(Items listed in a dataset)
—————
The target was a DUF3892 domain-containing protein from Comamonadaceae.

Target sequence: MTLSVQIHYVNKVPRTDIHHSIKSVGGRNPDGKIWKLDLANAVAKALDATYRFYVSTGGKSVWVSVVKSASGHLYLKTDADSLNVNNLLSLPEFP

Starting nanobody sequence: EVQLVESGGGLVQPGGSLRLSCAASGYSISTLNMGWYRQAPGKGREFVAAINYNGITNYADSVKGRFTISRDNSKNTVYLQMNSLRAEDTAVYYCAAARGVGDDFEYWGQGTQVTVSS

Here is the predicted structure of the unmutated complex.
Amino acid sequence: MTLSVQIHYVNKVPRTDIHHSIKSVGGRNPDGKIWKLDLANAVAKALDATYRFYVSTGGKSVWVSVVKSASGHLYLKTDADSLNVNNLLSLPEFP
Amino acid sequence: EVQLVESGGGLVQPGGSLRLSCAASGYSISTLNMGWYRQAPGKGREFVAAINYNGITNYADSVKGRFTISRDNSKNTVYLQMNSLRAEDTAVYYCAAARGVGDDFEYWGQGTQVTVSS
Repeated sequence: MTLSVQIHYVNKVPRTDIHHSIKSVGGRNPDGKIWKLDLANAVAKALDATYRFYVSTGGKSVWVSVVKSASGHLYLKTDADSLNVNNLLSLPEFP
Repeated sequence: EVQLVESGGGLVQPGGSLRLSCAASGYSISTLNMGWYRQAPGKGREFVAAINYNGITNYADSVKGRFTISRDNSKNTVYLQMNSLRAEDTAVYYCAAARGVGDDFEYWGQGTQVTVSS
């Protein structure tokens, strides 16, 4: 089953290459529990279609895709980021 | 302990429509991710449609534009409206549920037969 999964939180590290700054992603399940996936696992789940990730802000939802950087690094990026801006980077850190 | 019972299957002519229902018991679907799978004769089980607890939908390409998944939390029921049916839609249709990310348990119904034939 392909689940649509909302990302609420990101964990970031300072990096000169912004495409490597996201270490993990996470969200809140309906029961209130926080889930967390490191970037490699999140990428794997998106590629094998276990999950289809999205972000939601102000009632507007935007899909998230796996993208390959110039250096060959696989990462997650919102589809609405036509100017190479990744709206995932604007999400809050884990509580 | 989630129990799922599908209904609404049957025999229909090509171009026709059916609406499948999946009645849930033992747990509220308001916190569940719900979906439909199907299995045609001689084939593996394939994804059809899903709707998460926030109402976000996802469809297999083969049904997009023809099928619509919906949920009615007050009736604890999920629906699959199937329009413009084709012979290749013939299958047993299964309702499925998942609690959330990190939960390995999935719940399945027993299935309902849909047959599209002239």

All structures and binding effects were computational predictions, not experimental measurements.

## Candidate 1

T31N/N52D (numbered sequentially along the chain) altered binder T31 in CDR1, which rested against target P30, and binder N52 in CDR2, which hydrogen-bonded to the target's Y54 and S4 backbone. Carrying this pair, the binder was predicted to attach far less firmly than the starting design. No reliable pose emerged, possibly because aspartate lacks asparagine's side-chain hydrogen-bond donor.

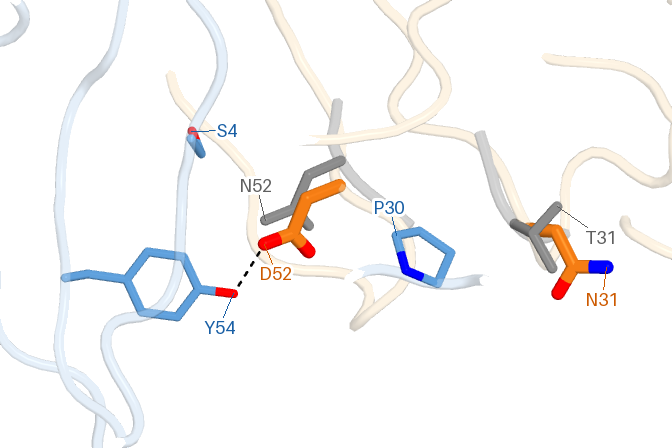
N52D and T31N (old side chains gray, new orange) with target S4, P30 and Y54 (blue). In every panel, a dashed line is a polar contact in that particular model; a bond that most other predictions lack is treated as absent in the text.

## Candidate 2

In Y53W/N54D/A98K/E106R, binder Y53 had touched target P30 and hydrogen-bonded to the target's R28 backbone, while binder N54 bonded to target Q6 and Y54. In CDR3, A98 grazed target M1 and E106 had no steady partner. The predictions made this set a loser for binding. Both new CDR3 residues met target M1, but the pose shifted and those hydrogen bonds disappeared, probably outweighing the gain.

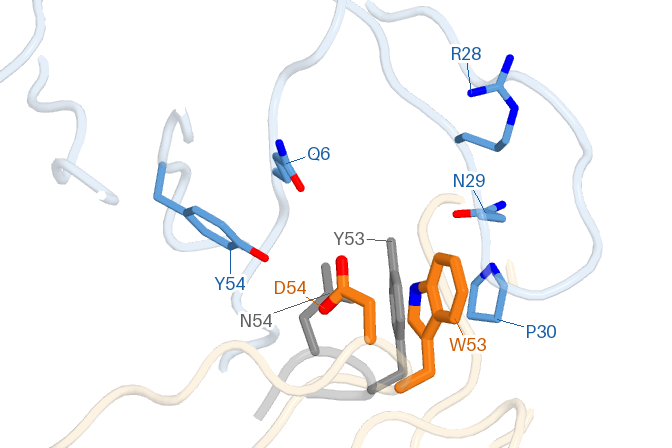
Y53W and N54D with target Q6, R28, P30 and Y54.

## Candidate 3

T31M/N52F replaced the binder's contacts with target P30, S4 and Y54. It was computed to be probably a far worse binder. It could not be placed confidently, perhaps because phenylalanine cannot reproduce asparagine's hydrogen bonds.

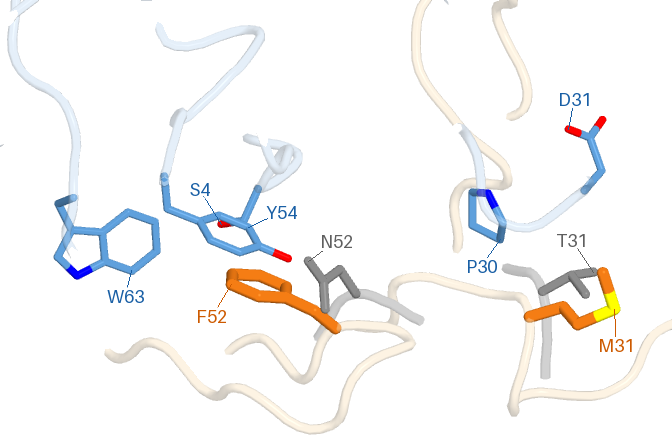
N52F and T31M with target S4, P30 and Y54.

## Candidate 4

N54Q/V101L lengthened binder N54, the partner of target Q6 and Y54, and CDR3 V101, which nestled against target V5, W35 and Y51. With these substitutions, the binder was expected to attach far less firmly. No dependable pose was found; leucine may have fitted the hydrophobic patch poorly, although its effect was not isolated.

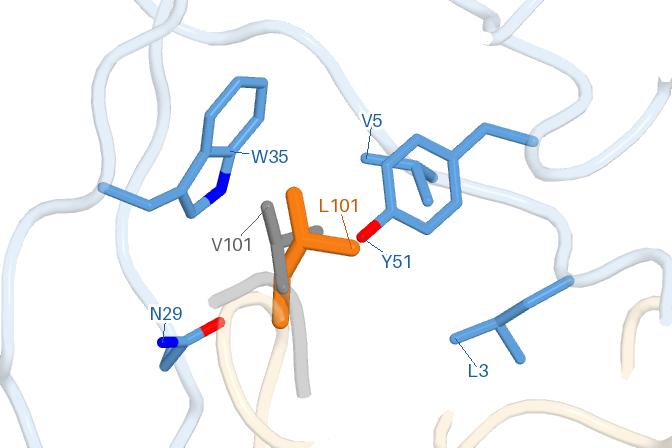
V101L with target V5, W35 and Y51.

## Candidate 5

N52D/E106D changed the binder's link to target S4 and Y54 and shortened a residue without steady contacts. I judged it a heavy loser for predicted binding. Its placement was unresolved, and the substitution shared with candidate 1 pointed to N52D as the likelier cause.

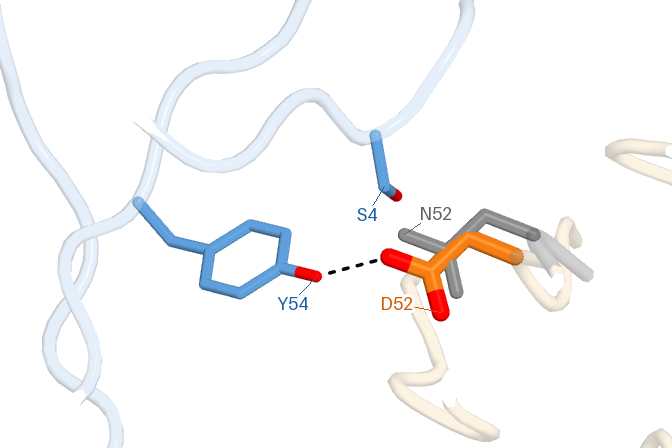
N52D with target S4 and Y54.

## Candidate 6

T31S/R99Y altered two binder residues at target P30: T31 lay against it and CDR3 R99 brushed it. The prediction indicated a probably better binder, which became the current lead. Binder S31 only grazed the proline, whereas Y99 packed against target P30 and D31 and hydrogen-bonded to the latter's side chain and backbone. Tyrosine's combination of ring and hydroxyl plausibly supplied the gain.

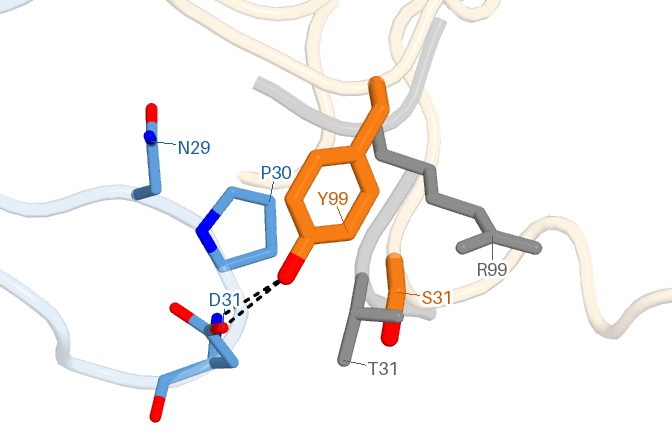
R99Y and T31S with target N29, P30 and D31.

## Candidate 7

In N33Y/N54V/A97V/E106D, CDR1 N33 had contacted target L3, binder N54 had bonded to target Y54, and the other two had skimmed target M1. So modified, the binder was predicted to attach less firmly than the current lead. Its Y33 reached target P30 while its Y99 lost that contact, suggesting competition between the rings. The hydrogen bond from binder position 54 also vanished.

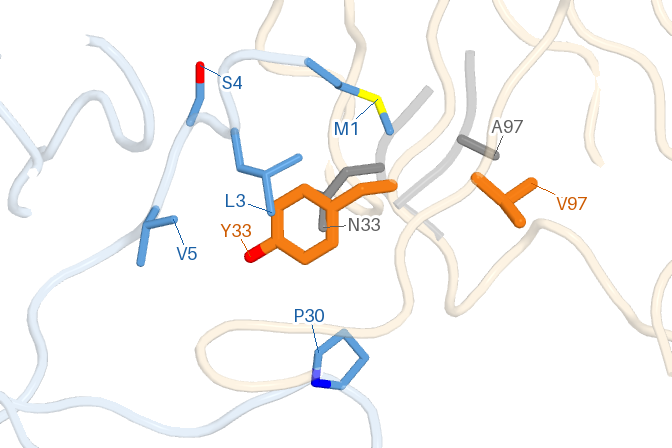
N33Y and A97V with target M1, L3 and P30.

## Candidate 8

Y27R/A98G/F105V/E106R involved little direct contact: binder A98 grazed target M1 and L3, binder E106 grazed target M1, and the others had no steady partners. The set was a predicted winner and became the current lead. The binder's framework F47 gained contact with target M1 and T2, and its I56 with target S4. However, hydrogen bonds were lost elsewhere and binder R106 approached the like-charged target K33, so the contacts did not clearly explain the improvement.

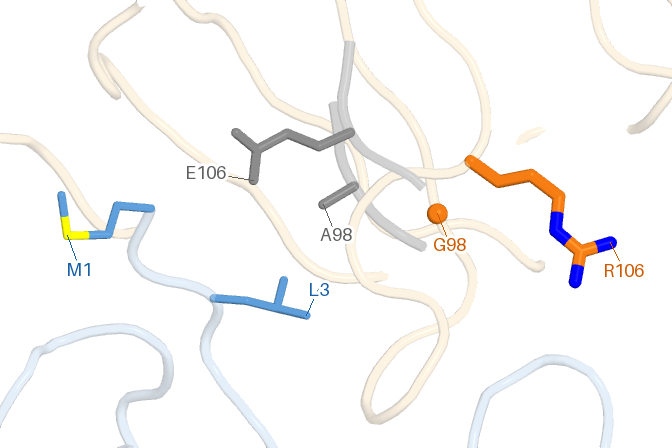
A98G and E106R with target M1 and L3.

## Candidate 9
—————
Starting at the line above that has "T31S/R99Y altered two" and ending at the line that has "## Candidate 8", copy each line exactly, leaving the pictures out and adding nothing.

> _RESPONSE TO THE TASK_:
T31S/R99Y altered two binder residues at target P30: T31 lay against it and CDR3 R99 brushed it. The prediction indicated a probably better binder, which became the current lead. Binder S31 only grazed the proline, whereas Y99 packed against target P30 and D31 and hydrogen-bonded to the latter's side chain and backbone. Tyrosine's combination of ring and hydroxyl plausibly supplied the gain.

R99Y and T31S with target N29, P30 and D31.

## Candidate 7

In N33Y/N54V/A97V/E106D, CDR1 N33 had contacted target L3, binder N54 had bonded to target Y54, and the other two had skimmed target M1. So modified, the binder was predicted to attach less firmly than the current lead. Its Y33 reached target P30 while its Y99 lost that contact, suggesting competition between the rings. The hydrogen bond from binder position 54 also vanished.

N33Y and A97V with target M1, L3 and P30.

## Candidate 8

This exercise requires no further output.